Kent, rather than Brown, is considered to have invented the first iteration of the landscape garden and MP Horace Walpole described how Kent ‘leaped the fence, and saw that all nature was a garden’. However, it was Brown who took this idea to new heights. Kent’s gardens, like that at Stowe, still embodied an element of grandeur and formality, incorporating statues and temples. Brown’s gardens, however, blurred the lines between art and nature and created landscapes that privileged the beauty of the English countryside as it was.
Nevertheless the two men became firm friends due to the shared belief that ‘nature abhors straight lines’. In 1742, at just 26, Brown became the head gardener at Stowe and helped Lord Cobham to expand his home and re-energise his great estate. This was Brown’s first commission, though he had help from Kent, and he replaced the garden’s parterres with a smooth, expansive lawn and added in a romantic Grecian Valley. The magnificent Grecian Valley became an iconic feature of Cobham’s splendid garden, which would become renowned for its rolling lawns, wildflower meadows and clusters of trees. It was here that Brown’s unique abilities really became evident and he remained at Stowe for ten years, marrying Bridget Wayet and starting a family.
With access to Lord Cobham’s extensive and impressive network of friends, Brown soon became sought after by aristocrats and the like who were eager to have their gardens transformed in the way Cobham’s had been. As a result, Lord Cobham would ‘loan’ Brown out on other work. When Brown and Kent both died in 1749, Brown left Stowe and began to set out on his own as a ‘garden consultant’.
Brown the ‘Improver of Grounds’
Thanks to Brown’s skill and Cobham’s address book, by 1750 Brown had secured several lucrative commissions including at Croome d’Abiot in Worcestershire and Warwick Castle in Warwickshire. At Croome Court, Brown drained the marshy ground and channelled the water to create a beautiful lake. With Brown’s help, the lost and overgrown parkland around the Court was brought to life and restored. For Brown, Croome became his ‘first and favourite child’ in terms of garden design and he would continue to work on it periodically for the rest of his life.
For the next thirty years, Brown was commissioned by various Earls and Dukes to work on their estates, redesigning the parks at Bowood House, Blenheim Palace, Sherborne Castle, Chatsworth and Highclere Castle. At each site, Brown remodelled the grounds, damming rivers to create expansive lakes. He reworked turf and strategically planted to trees to create the illusion of the idyllic pastoral vista. In this time, around 270 landscapes have been attributed to him.

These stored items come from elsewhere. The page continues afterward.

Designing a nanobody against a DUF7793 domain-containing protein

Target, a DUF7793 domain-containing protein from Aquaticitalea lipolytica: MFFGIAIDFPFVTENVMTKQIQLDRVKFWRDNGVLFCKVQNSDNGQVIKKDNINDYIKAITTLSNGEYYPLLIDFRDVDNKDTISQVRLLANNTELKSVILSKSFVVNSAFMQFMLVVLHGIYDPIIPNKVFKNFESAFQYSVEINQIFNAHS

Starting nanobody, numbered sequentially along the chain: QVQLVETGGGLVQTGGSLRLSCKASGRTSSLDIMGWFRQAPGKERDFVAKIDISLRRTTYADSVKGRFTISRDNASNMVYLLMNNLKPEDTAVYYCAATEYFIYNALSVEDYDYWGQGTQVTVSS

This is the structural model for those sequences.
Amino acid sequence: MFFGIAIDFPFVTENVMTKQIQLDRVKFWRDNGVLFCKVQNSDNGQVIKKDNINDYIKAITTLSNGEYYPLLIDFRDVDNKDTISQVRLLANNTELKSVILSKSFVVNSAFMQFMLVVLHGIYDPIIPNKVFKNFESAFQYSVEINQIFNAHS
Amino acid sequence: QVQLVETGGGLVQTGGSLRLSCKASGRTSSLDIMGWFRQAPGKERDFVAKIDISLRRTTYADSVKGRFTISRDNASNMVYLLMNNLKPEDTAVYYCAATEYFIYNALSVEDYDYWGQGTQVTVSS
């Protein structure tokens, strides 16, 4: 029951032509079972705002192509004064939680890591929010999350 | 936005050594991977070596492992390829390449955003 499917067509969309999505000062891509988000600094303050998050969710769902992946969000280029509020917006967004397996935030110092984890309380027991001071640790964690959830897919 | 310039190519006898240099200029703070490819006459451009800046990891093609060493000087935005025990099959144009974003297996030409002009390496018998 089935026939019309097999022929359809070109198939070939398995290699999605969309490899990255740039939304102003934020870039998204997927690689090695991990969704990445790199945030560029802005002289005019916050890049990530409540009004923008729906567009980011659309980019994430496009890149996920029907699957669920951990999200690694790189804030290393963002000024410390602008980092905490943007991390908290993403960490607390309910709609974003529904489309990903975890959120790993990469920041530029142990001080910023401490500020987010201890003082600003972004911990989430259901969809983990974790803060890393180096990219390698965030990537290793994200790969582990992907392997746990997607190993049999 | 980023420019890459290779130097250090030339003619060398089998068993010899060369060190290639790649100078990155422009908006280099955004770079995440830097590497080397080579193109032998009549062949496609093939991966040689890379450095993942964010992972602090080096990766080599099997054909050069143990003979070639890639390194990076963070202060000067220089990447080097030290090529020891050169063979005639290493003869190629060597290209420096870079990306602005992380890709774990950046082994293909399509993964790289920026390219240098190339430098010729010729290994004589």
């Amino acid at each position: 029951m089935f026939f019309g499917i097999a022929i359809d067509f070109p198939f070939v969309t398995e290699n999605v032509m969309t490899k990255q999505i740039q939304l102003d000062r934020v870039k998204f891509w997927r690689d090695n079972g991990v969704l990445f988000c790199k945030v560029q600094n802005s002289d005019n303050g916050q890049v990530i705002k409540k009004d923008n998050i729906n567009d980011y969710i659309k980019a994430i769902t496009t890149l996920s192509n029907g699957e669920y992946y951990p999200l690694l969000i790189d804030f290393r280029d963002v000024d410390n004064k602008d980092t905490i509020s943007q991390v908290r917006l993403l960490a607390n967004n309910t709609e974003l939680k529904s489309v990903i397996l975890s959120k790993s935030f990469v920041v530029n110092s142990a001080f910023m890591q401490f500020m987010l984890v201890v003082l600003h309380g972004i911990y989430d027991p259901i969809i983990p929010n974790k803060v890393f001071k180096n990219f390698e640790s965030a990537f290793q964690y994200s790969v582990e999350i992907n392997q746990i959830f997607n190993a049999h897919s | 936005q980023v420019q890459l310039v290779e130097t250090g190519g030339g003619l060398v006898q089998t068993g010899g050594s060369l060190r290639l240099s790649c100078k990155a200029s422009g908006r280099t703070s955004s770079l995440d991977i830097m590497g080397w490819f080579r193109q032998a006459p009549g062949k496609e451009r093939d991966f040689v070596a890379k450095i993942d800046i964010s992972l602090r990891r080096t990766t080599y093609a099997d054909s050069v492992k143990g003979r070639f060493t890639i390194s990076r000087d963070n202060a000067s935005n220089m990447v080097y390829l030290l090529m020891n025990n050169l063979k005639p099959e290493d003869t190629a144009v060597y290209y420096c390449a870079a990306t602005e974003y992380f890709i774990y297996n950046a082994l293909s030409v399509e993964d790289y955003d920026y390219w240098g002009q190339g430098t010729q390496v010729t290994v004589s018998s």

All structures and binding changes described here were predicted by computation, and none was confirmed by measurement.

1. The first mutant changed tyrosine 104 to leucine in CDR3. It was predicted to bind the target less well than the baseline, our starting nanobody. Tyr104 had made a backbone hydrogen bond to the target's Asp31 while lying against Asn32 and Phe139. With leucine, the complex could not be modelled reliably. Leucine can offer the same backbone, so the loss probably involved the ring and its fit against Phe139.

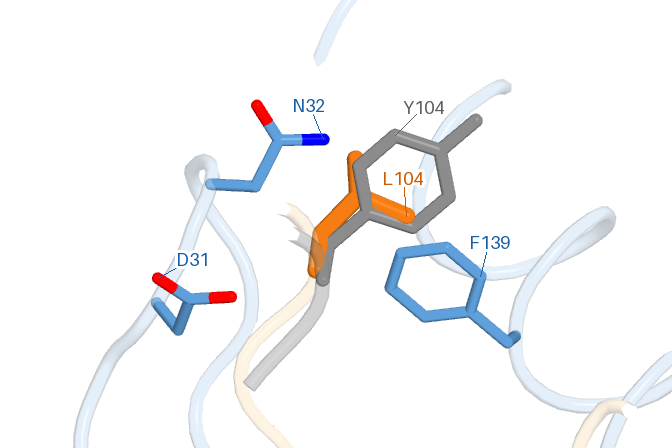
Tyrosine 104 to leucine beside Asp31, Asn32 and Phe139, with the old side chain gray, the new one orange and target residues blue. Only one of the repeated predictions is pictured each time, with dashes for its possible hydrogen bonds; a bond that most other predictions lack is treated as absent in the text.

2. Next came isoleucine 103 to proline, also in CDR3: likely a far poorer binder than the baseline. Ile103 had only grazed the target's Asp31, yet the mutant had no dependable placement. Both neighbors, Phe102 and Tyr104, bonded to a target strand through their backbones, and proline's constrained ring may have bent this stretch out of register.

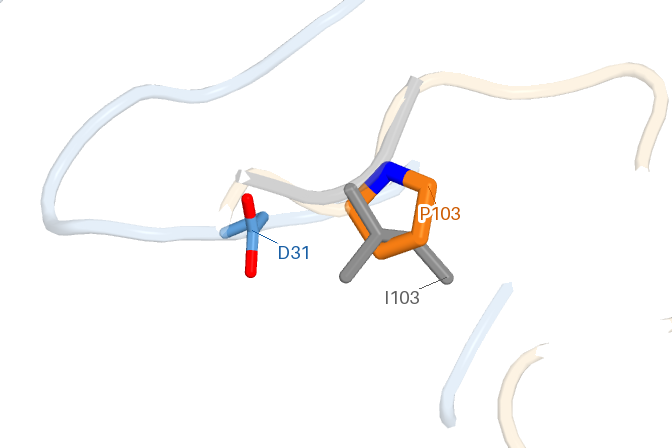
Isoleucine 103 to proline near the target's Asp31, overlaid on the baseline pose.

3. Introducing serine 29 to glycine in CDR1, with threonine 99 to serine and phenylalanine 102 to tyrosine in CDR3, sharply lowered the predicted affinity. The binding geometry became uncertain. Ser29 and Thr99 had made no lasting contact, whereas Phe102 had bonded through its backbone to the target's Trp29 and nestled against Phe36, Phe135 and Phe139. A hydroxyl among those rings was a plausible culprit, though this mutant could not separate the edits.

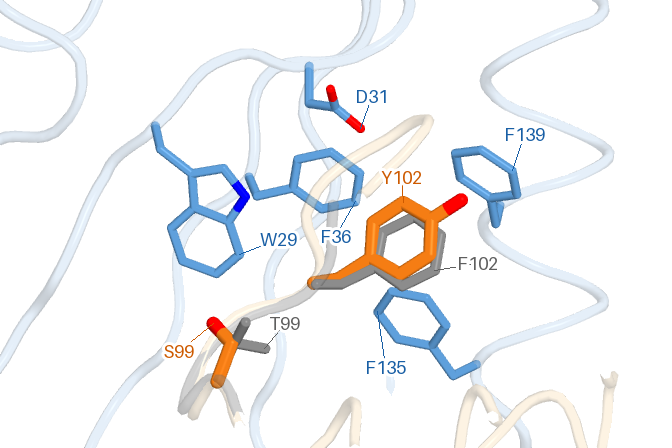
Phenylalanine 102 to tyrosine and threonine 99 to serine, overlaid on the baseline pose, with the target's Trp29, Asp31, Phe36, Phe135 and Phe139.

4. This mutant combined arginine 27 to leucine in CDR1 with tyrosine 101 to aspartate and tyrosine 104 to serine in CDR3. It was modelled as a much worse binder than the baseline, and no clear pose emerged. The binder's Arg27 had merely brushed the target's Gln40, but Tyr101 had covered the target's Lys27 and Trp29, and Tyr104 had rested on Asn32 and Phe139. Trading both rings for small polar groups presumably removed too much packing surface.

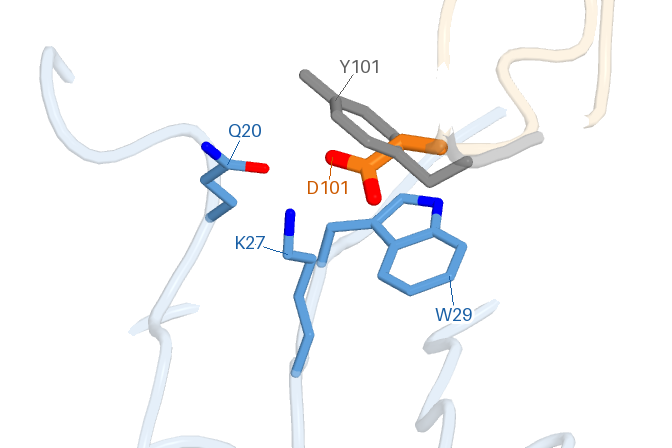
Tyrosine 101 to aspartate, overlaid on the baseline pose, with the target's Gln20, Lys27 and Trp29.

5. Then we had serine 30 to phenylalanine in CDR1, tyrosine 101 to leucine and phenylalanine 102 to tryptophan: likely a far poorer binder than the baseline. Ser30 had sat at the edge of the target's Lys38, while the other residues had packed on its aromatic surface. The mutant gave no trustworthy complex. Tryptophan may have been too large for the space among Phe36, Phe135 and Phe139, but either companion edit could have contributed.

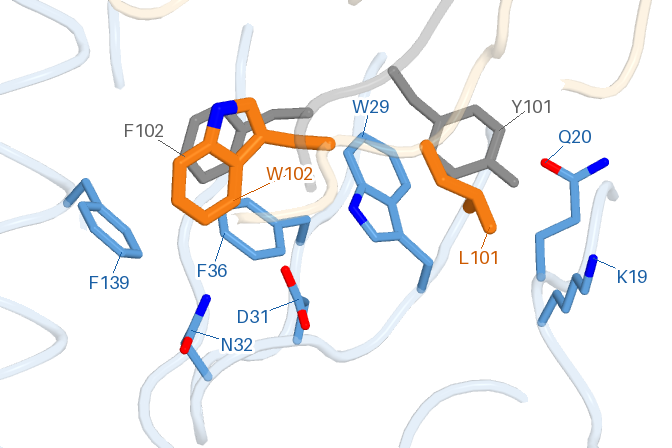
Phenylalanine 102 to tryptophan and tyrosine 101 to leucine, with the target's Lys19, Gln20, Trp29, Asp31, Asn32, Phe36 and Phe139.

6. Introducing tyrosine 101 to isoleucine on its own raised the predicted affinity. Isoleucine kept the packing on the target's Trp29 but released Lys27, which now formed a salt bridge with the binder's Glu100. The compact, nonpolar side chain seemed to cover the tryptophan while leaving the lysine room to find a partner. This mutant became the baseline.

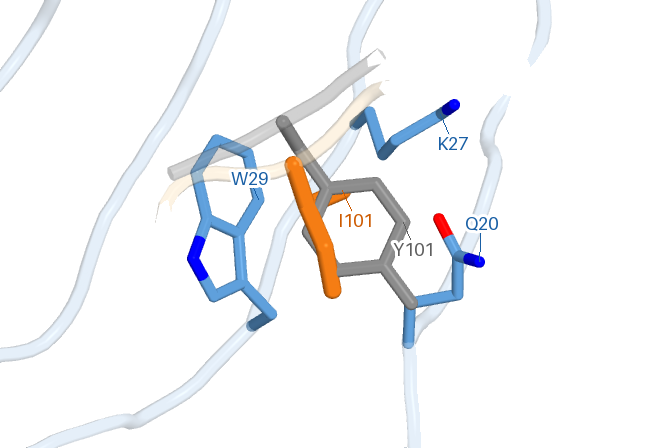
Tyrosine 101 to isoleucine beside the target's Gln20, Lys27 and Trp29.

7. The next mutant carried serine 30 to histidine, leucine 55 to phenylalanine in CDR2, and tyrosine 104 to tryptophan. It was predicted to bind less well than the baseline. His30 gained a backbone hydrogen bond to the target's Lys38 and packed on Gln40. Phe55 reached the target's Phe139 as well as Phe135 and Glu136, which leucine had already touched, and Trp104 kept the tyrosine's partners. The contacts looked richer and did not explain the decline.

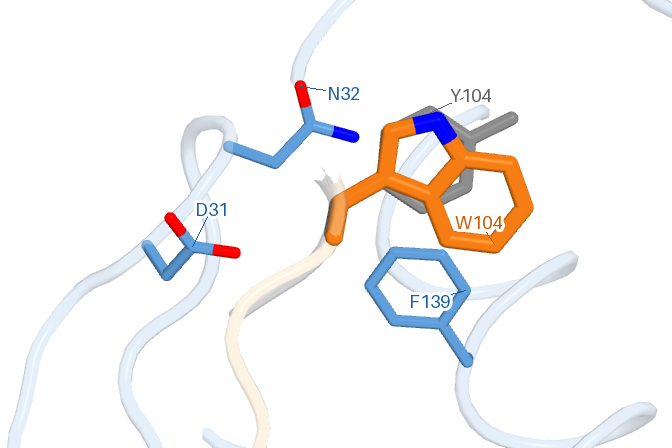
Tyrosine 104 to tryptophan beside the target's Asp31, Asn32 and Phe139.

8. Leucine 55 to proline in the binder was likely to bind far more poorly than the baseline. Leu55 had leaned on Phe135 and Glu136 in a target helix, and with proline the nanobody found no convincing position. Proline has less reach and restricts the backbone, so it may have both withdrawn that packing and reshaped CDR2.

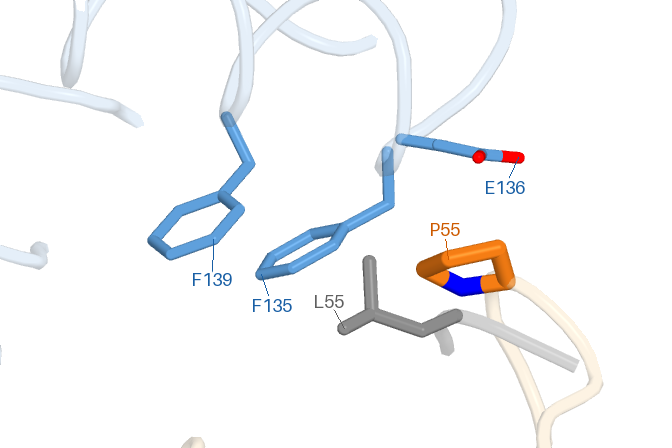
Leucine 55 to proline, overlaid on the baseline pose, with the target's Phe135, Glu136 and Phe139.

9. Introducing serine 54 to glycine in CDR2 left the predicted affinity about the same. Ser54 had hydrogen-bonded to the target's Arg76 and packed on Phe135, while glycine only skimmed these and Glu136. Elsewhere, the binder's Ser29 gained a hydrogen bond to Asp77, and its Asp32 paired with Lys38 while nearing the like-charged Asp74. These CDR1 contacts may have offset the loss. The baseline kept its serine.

In 1764, Brown became Royal Gardener to King George III and was housed with his family at Hampton Court Palace. However, he still continued his work with other clients and was extremely well-paid for his work. It is said that between 1761 and 1783 he held contracts valued around £320,000 – which translates to approximately £718 million in today’s money.
Brown died in 1783 but his work and innovative spirit did not die with him. Many other landscape gardeners continued to emulate his style and the integrity of his work is still clear today when visiting the sites that he transformed.